SUPPLIED ENTRIES section start
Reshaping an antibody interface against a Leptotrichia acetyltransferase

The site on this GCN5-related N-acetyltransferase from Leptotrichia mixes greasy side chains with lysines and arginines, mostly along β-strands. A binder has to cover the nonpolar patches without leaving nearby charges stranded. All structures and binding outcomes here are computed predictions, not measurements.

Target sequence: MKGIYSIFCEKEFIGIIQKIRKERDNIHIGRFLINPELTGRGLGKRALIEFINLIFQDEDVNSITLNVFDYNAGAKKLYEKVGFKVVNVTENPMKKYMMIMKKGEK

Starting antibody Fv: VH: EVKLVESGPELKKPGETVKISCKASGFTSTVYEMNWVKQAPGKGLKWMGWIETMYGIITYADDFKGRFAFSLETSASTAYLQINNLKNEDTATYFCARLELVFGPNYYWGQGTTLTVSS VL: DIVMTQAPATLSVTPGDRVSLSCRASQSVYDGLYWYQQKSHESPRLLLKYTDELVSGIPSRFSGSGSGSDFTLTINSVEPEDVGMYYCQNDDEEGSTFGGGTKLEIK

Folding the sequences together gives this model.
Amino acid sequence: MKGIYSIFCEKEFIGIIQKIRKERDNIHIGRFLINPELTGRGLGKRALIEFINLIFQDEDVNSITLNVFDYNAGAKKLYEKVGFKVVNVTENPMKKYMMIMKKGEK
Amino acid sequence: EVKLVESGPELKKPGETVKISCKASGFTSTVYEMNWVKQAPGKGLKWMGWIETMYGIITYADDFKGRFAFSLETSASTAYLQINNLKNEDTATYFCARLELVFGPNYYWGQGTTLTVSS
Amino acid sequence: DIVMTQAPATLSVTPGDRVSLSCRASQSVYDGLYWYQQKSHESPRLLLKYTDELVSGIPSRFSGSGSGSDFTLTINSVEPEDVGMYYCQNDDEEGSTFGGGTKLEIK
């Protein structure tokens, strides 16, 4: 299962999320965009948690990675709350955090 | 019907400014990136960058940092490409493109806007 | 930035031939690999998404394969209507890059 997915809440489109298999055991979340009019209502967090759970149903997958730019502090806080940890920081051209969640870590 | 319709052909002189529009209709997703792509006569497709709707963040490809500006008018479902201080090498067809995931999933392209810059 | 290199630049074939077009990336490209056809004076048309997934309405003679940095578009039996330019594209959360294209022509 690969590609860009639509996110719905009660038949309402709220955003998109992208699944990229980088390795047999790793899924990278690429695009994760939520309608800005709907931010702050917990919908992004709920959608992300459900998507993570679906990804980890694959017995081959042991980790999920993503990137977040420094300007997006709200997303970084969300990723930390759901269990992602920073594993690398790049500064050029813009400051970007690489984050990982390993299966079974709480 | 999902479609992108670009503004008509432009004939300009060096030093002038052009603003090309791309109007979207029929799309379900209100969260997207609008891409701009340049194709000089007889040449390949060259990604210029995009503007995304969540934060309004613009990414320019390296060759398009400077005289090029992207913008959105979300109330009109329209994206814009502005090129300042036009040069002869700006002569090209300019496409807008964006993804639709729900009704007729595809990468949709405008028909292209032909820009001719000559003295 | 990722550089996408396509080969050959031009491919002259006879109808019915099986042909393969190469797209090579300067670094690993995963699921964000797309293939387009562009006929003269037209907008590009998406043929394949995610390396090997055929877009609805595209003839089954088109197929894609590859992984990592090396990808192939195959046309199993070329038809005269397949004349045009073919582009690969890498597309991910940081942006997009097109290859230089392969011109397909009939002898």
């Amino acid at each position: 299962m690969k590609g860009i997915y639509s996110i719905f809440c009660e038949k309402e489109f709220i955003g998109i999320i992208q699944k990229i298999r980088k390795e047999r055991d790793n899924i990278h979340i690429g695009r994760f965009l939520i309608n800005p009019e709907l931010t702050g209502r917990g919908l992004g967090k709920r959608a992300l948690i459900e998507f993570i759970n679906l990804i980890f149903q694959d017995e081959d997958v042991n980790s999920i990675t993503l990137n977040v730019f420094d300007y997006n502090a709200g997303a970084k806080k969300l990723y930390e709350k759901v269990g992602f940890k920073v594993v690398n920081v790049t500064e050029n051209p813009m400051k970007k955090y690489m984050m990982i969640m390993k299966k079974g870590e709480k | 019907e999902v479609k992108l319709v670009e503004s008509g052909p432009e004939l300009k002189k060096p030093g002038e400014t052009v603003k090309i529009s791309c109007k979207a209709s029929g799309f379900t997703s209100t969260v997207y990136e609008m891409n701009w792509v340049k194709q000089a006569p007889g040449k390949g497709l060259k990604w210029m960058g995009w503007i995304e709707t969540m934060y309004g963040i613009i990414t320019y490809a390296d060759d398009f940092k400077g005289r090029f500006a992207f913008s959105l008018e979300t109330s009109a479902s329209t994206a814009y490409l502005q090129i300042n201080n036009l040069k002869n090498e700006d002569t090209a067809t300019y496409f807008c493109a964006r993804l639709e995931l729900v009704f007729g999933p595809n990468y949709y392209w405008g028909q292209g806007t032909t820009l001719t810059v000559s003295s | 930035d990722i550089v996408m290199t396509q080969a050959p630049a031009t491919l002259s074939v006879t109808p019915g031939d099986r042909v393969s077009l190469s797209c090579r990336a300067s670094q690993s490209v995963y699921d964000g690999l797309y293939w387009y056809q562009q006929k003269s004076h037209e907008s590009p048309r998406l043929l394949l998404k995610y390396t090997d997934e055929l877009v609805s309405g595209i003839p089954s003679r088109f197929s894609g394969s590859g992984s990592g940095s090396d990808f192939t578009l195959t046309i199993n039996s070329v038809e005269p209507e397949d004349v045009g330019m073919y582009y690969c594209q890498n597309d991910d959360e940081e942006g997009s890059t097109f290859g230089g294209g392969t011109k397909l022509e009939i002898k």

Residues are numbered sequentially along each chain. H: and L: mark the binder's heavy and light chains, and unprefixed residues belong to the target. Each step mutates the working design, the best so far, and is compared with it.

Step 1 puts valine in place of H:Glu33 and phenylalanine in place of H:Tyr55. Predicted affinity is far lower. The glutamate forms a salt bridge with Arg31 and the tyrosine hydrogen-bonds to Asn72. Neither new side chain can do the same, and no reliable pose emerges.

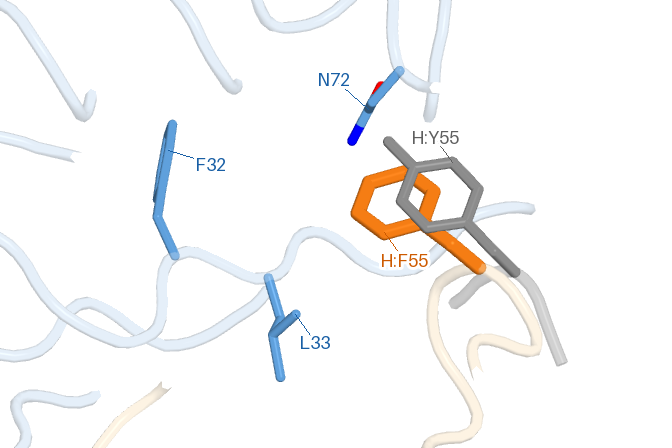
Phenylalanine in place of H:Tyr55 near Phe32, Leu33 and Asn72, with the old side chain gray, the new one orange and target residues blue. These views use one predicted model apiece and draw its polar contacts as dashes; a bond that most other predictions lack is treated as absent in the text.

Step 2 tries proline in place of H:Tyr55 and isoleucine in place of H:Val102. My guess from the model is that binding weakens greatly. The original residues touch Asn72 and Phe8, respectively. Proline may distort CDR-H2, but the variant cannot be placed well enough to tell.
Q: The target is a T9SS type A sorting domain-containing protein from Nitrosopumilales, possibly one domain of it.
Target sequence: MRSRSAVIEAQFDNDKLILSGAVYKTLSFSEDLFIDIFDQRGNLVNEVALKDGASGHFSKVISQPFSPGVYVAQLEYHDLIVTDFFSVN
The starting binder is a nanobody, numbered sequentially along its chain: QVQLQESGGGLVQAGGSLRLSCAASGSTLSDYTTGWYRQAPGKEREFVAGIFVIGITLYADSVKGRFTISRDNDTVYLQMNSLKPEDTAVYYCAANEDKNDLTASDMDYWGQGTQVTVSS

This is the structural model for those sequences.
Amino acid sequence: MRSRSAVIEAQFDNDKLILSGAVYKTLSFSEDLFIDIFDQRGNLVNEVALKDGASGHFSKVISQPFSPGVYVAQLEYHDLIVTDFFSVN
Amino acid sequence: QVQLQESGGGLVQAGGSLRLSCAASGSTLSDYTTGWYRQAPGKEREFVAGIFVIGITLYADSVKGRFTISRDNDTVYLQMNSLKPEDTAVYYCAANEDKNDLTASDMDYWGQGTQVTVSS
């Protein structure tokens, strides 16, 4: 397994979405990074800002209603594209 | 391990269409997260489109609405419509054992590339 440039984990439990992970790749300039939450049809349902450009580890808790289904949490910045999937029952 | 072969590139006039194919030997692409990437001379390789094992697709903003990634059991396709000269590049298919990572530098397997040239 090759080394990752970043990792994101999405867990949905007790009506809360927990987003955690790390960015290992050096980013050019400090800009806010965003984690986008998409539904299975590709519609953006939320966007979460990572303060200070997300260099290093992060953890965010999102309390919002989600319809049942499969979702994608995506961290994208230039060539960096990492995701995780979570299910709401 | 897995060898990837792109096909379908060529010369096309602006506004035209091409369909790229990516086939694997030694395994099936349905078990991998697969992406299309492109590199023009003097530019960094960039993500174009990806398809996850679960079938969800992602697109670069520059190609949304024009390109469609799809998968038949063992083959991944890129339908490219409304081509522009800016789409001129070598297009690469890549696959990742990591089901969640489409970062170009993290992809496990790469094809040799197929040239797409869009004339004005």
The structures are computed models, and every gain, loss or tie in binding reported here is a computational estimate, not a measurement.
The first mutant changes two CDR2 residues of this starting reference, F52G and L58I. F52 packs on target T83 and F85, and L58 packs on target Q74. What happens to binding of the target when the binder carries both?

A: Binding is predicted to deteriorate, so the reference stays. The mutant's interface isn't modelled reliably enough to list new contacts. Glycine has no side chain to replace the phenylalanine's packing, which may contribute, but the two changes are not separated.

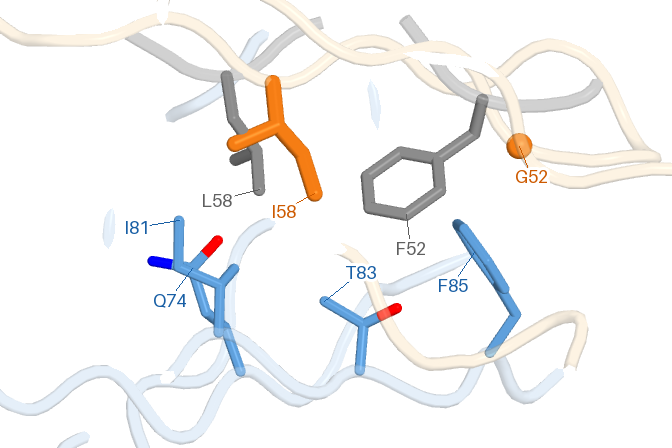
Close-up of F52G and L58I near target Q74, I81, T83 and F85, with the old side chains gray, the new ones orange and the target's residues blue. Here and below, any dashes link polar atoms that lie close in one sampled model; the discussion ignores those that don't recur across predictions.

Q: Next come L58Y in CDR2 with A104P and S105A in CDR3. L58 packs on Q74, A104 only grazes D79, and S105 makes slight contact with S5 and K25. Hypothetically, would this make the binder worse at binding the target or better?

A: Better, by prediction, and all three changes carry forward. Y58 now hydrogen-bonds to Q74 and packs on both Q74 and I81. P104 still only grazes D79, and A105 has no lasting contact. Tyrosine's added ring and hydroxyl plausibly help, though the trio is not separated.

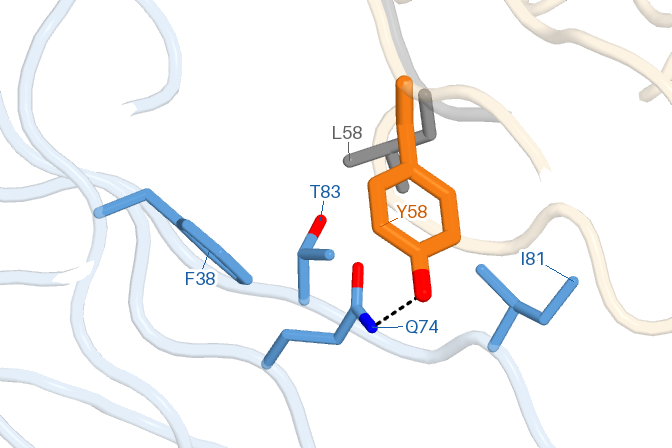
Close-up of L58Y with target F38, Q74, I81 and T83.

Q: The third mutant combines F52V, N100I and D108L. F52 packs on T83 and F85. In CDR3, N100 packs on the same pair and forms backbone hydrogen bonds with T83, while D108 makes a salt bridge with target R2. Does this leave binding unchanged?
SUPPLIED ENTRIES section end
Scan each line above for the string "MRSRSAVIEAQFDNDKLILSGAVYKTLSFSEDLFIDIFDQRGNLVNEVALKDGASGHFSKVISQPFSPGVYVAQLEYHDLIVTDFFSVN". Give the tally and nothing else.

● RESPONSE TO THE EXERCISE: 2